In case of metastasis

  • A comprehensive analysis of findings from the U.S. National Cancer Database demonstrated that patients with metastatic renal cell carcinoma who received “targeted therapy” (immunotherapy) lived longer if they also underwent cytoreductive nephrectomy (cytoreductive, i.e., removal of a majority of tumor masses (lowering tumor burden) to target; nephrectomy: surgical removal of a kidney).

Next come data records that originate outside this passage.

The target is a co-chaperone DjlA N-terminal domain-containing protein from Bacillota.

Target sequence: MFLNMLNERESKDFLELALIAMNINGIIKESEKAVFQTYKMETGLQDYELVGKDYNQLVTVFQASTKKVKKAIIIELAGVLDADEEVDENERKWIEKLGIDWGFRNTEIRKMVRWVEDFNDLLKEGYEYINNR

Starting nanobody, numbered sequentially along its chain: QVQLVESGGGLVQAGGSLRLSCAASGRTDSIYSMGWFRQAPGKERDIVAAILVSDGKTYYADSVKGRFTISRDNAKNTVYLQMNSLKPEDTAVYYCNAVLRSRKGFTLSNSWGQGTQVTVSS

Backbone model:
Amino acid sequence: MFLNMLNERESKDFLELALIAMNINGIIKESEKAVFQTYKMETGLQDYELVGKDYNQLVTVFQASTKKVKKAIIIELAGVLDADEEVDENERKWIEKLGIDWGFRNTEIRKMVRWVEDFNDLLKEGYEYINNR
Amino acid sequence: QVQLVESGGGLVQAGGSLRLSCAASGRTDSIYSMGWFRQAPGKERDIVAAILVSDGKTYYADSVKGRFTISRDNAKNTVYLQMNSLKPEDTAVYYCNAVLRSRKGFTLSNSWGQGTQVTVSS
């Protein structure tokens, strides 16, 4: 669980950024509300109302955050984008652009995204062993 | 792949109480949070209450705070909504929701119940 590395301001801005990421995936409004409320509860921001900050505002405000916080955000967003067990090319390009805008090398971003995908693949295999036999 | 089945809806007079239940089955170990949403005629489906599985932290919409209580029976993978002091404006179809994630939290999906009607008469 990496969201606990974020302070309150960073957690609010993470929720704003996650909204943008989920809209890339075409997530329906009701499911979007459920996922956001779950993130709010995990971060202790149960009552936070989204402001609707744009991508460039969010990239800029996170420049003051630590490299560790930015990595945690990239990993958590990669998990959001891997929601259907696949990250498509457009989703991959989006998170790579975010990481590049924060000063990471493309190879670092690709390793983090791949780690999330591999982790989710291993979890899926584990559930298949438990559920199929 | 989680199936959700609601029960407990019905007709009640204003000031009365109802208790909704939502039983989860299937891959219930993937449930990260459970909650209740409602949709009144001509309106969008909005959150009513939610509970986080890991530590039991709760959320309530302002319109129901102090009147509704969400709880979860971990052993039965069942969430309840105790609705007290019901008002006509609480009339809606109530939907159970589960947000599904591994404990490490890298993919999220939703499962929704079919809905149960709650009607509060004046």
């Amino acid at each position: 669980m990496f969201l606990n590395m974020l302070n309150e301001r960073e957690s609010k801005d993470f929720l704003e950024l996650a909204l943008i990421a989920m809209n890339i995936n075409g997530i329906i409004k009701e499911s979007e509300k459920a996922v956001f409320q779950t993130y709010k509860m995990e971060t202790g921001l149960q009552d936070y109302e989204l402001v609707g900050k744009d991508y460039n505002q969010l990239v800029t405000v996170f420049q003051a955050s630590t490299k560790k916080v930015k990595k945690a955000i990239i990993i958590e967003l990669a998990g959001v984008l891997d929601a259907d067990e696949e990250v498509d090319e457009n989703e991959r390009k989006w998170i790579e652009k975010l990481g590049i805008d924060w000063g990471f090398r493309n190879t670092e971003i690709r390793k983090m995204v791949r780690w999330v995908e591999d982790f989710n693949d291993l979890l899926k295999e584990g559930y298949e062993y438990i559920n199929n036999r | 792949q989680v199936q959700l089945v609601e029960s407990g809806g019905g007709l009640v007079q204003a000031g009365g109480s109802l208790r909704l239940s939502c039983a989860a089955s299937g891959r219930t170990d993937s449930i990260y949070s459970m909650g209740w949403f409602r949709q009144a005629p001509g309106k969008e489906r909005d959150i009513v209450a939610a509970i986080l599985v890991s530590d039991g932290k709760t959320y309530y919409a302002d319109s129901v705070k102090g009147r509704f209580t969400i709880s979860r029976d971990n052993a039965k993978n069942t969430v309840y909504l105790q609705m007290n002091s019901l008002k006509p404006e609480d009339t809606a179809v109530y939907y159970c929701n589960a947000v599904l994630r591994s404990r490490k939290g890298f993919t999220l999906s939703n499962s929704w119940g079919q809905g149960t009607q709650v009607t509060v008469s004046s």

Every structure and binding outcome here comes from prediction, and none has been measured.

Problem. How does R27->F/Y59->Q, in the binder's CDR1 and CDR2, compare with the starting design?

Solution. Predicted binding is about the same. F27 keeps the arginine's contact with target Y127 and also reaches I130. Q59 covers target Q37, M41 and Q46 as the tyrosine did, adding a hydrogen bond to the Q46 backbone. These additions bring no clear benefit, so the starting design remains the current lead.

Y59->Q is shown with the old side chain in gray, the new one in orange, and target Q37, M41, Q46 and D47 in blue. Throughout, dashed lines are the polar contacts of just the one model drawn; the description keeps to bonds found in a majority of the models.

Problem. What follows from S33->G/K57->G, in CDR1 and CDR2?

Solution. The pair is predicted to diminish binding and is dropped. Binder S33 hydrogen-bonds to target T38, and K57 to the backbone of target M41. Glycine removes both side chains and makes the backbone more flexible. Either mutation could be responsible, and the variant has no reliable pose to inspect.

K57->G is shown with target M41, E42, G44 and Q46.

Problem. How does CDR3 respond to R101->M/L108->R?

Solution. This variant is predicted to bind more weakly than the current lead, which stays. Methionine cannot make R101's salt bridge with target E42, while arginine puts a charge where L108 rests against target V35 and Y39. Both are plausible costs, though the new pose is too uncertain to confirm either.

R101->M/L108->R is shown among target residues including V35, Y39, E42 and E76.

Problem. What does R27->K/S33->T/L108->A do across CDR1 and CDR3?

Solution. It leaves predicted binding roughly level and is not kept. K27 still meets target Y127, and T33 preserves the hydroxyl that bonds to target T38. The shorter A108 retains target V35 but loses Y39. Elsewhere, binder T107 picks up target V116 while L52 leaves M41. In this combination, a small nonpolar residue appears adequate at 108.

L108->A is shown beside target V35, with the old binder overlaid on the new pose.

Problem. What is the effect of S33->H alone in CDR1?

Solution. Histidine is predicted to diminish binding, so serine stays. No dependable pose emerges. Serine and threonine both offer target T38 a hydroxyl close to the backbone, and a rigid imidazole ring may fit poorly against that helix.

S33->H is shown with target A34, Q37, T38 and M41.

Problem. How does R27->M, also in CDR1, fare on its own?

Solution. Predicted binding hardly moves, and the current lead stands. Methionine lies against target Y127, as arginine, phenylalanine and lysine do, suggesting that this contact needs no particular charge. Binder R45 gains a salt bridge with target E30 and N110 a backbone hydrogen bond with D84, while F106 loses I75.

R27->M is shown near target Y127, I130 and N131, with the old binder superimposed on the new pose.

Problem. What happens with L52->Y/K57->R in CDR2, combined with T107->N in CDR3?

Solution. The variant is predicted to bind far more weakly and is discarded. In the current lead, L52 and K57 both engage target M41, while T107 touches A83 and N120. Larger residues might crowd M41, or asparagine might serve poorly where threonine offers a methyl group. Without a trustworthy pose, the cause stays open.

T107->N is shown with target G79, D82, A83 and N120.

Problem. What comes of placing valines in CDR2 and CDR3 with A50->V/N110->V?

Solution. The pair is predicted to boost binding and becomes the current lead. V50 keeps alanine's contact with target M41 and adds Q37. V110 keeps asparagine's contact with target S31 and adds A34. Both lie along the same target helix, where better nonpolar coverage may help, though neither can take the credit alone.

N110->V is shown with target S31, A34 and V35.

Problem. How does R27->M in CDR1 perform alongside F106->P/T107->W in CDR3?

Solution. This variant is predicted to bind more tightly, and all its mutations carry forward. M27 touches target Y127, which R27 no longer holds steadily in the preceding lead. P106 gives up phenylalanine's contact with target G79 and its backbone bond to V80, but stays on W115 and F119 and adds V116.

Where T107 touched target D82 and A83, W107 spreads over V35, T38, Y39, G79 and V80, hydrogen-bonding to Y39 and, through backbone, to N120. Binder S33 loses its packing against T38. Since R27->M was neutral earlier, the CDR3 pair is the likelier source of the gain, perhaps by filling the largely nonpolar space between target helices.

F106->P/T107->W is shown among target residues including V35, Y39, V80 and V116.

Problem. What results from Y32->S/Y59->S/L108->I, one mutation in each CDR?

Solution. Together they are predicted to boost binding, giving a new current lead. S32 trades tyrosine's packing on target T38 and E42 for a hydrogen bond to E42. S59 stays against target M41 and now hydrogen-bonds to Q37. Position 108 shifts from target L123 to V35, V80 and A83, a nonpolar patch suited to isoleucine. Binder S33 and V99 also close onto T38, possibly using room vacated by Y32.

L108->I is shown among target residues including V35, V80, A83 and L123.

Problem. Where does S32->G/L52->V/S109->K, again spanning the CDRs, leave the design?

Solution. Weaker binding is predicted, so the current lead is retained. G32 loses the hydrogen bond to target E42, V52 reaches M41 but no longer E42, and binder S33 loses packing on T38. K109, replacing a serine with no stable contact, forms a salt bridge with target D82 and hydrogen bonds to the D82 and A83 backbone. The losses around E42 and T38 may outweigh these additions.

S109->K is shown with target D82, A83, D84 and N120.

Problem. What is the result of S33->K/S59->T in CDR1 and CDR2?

Median overall survival was consistently significantly longer in the group with surgery at the first, second, third, and later years: compared with the group of patients without surgery:
    • 1st year: 62.7% vs. 34.7
    • 2nd year: 39.1% vs. 17.1
    • 3rd year and later: 27.7% vs. 9.8
  • Cytoreductive nephrectomy in the metastatic stage is a treatment option in patients in good general health.

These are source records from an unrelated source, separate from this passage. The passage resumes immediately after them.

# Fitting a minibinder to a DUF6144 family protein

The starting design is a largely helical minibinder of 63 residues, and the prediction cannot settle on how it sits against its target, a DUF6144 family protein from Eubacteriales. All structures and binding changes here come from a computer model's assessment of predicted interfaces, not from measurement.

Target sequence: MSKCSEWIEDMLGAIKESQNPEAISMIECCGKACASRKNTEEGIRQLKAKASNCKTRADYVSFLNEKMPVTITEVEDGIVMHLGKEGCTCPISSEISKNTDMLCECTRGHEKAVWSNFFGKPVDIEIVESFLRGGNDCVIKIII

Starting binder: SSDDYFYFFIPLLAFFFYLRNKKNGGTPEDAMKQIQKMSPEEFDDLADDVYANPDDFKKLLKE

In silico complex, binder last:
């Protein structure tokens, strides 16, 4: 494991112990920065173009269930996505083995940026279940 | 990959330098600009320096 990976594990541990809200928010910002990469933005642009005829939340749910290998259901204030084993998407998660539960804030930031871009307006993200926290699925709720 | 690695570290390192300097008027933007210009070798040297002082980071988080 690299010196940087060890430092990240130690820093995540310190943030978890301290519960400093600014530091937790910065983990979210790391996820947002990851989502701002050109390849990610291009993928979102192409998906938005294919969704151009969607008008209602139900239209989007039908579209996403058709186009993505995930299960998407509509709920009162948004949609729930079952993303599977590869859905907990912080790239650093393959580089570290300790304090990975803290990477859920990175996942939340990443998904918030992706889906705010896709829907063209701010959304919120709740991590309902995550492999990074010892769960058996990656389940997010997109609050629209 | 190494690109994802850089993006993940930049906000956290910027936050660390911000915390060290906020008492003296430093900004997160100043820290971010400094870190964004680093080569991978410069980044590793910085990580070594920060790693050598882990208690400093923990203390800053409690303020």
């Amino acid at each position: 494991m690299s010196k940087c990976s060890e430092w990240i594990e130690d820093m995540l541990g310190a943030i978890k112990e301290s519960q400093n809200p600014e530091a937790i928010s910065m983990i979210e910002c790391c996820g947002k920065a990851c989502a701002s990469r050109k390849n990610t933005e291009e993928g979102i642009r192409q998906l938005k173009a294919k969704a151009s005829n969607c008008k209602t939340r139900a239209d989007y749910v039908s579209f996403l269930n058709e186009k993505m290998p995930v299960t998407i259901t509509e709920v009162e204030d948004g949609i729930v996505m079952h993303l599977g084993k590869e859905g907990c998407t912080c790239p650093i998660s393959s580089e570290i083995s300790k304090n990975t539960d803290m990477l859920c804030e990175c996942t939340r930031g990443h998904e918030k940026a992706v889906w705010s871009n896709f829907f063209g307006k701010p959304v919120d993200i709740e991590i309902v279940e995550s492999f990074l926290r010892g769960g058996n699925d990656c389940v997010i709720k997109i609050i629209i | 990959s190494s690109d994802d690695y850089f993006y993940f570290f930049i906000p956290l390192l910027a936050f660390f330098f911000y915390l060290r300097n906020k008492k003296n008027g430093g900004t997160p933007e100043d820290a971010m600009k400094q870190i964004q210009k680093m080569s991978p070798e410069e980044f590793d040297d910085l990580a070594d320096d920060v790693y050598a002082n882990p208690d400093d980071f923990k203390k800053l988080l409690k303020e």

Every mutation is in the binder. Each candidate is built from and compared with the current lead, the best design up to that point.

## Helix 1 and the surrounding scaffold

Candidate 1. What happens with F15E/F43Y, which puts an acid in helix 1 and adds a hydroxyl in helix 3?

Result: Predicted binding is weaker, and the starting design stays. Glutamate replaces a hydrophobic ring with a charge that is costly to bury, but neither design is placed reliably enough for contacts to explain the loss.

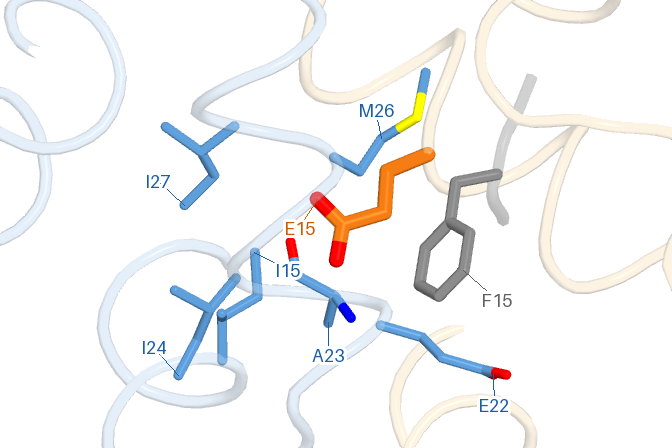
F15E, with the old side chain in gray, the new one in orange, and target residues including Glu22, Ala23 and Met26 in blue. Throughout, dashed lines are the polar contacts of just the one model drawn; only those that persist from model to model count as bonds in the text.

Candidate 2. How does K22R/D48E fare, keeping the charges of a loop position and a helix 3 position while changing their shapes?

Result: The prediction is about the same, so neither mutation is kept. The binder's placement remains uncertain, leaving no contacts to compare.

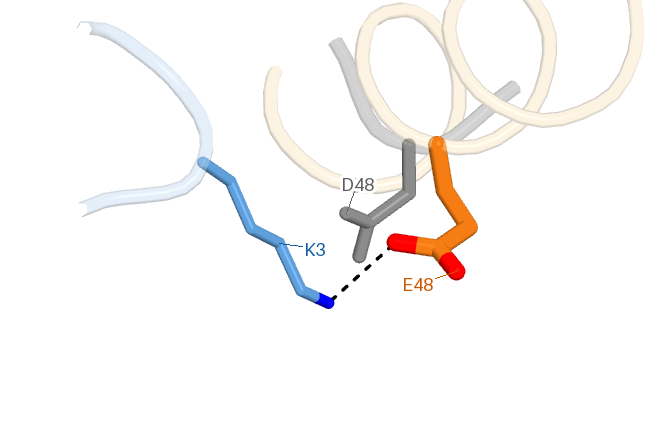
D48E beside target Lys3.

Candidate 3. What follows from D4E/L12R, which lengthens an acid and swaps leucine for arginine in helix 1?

  • Even in metastatic renal cell carcinoma (hypernephroma), a cure is possible in principle; in such cases, tumor extirpation is performed first and metastases (daughter tumors) are removed in a second operation (metasectomy).
  • Requirements for metastasectomy (surgical removal of metastases):
    • The primary tumor should be under control.
    • Further extrathoracic (outside the chest) metastasis after interdisciplinary consultation.
    • Metastases must be completely resectable (surgically removable, with prospect of cure or improvement).
    • The general and functional surgical risk must be acceptable.
  • Resectable pulmonary metastases should be resected with systematic lymph node dissection because of frequent lymphogenic metastasis.
  • A phase III trial demonstrated noninferiority of sunitinib (tyrosine kinase inhibitor; 50 mg/d in cycles for four weeks followed by 14-day breaks) alone in patients with metastatic clear cell renal cell carcinoma and a moderate to poor prognosis: Median survival was 18.4 months in the group without and 13.9 months in the group with nephrectomy.